The Really Likeable, Although Not Main, Player—With Gumption and Spark and Character—Who Dies Right in The Beginning When You Are Just Getting to Love Her
The Wire in the Blood by Val McDermid
Shaz. Our wordy descriptor above refers to one of the psychological profiler, Tony Hill's, new students on the National Profiling Squad he is building. She is feisty, smart, witty and engaging. You can't wait to see what happens. How she will be instrumental in solving the crimes, catching the bad guys. And then? Dead. End of Shaz. Two hundred pages into a five-fifty page book. In a literary world glutted with crime fiction this seems like a very cruel and cunning way to get our attention.
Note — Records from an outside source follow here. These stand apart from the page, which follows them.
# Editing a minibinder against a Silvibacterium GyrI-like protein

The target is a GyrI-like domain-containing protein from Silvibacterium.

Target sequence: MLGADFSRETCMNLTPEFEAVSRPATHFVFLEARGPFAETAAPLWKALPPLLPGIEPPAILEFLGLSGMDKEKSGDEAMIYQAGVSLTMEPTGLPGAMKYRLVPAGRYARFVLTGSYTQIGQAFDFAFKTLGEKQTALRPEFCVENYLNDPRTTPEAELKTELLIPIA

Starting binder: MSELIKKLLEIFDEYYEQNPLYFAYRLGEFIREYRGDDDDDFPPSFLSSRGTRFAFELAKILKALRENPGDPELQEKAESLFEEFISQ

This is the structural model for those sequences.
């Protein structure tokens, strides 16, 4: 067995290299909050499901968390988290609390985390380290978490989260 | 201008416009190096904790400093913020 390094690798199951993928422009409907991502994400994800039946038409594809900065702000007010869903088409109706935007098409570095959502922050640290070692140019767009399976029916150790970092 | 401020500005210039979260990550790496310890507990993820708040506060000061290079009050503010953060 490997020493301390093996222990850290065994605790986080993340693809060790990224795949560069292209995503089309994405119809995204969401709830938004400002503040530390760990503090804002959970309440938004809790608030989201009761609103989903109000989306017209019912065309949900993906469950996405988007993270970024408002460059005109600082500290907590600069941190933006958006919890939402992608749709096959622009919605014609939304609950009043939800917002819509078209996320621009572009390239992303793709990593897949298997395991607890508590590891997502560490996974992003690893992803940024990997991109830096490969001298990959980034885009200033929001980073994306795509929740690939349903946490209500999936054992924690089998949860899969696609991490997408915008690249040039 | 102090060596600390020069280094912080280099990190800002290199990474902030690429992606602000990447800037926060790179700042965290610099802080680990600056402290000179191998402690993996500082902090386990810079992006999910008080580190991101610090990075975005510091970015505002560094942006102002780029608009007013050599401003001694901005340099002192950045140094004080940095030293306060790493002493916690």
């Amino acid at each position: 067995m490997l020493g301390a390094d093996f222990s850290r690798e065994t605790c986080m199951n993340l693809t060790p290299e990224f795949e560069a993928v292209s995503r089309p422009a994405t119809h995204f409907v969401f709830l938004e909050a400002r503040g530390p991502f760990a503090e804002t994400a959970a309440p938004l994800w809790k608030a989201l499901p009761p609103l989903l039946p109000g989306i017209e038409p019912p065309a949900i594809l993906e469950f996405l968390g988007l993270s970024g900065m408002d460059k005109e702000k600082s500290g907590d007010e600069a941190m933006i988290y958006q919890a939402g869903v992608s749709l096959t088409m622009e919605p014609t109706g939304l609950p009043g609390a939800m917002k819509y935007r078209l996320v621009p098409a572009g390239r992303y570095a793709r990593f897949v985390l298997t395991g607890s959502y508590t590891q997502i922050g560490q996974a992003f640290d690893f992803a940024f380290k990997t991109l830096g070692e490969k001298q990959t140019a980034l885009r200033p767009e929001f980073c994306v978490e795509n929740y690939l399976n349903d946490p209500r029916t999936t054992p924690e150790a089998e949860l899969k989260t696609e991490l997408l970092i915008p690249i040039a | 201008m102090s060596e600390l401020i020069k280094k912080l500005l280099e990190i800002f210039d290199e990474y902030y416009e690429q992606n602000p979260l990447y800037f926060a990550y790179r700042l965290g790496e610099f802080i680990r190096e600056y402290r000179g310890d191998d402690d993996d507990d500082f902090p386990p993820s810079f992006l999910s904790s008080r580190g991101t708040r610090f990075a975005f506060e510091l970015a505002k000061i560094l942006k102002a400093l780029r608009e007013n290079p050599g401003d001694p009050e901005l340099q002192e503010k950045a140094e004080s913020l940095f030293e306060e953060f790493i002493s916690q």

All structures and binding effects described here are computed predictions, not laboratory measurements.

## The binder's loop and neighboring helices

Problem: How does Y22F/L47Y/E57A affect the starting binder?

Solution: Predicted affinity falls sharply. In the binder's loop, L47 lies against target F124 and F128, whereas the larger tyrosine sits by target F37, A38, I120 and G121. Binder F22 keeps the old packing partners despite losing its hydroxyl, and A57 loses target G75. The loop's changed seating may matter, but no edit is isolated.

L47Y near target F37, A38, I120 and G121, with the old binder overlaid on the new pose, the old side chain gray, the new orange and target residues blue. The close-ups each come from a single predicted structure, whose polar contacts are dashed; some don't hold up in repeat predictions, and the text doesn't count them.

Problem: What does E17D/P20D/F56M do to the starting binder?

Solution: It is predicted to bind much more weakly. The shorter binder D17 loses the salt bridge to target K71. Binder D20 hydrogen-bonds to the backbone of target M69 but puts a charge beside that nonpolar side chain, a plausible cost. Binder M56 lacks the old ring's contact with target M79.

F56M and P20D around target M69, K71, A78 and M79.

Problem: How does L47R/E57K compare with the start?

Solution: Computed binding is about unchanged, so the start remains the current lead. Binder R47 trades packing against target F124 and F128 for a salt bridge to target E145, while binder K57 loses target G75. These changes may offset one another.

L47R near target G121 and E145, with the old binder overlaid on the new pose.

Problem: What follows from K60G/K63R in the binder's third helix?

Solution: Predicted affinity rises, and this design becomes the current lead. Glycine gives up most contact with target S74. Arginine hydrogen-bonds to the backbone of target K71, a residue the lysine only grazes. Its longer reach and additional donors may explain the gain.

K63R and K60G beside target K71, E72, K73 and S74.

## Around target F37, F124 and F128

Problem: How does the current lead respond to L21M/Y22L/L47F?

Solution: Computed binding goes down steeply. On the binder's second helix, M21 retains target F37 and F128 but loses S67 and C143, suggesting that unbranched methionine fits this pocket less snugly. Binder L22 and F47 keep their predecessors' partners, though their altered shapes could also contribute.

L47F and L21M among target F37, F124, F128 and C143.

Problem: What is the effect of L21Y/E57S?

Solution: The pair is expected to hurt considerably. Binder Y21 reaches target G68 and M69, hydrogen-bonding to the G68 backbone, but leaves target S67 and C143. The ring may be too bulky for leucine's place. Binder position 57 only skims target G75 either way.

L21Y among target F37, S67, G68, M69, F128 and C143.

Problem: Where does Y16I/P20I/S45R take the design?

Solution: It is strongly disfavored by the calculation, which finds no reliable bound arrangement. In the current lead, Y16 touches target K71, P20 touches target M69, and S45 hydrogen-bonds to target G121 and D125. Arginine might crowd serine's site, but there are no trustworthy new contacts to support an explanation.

With the empathies of those of us who indulge in the dark side (crime writing, not Death Eaters) being pulled so many ways, this is a very useful way to make us care more for the victim. Often victims hang between two and three dimensions of characterisation. Shaz doesn't. She's fully blown. You didn't know this would happen. It won't make you pick up the book in the first place, but it will certainly make you keep reading. I have just recently started a Goodreads shelf called 'abandoned-150'. On it are the books, or book rather, which, by the time I got to page 150, I just couldn't force myself to keep reading. It happened once before. In London. I borrowed Solzhenitsyn's Cancer Ward from the library. I pretended later that I couldn't keep borrowing it and that was the only reason I hadn't finished it. It was, at the time, the only one of its kind, but now I am getting too old to waste time on the seriously-unable-to-finish books. The flaw in my narrative theory for this character is that two hundred pages in you aren't going to abandon. Seriously? You won't, will you? So why kill Shaz? Maybe it happens often, and I have only just stumbled over an author who does it? Crime writing is rarely about the one-off book. It's the series. Is Shaz a sacrifice who had to be made to ensure that I, List_addict, keep reading the series until the end instead of wandering off to peruse another author I might like more. Conceivable. I am reading the third now. A little over two hundred pages in. Who will McDermid kill off on me now? Have to keep reading. Now! Mischief managed.
What about you? Do you like your characters black or white? Or is it more interesting to work out what shade of grey they are?
P.s: The shoes. Pair number Six. My sneakers. They are the shoes I wear the most actually. On the commute, on the dog walks, on the occasional exercise jaunt. Ugly, even they are pink. But practical and required.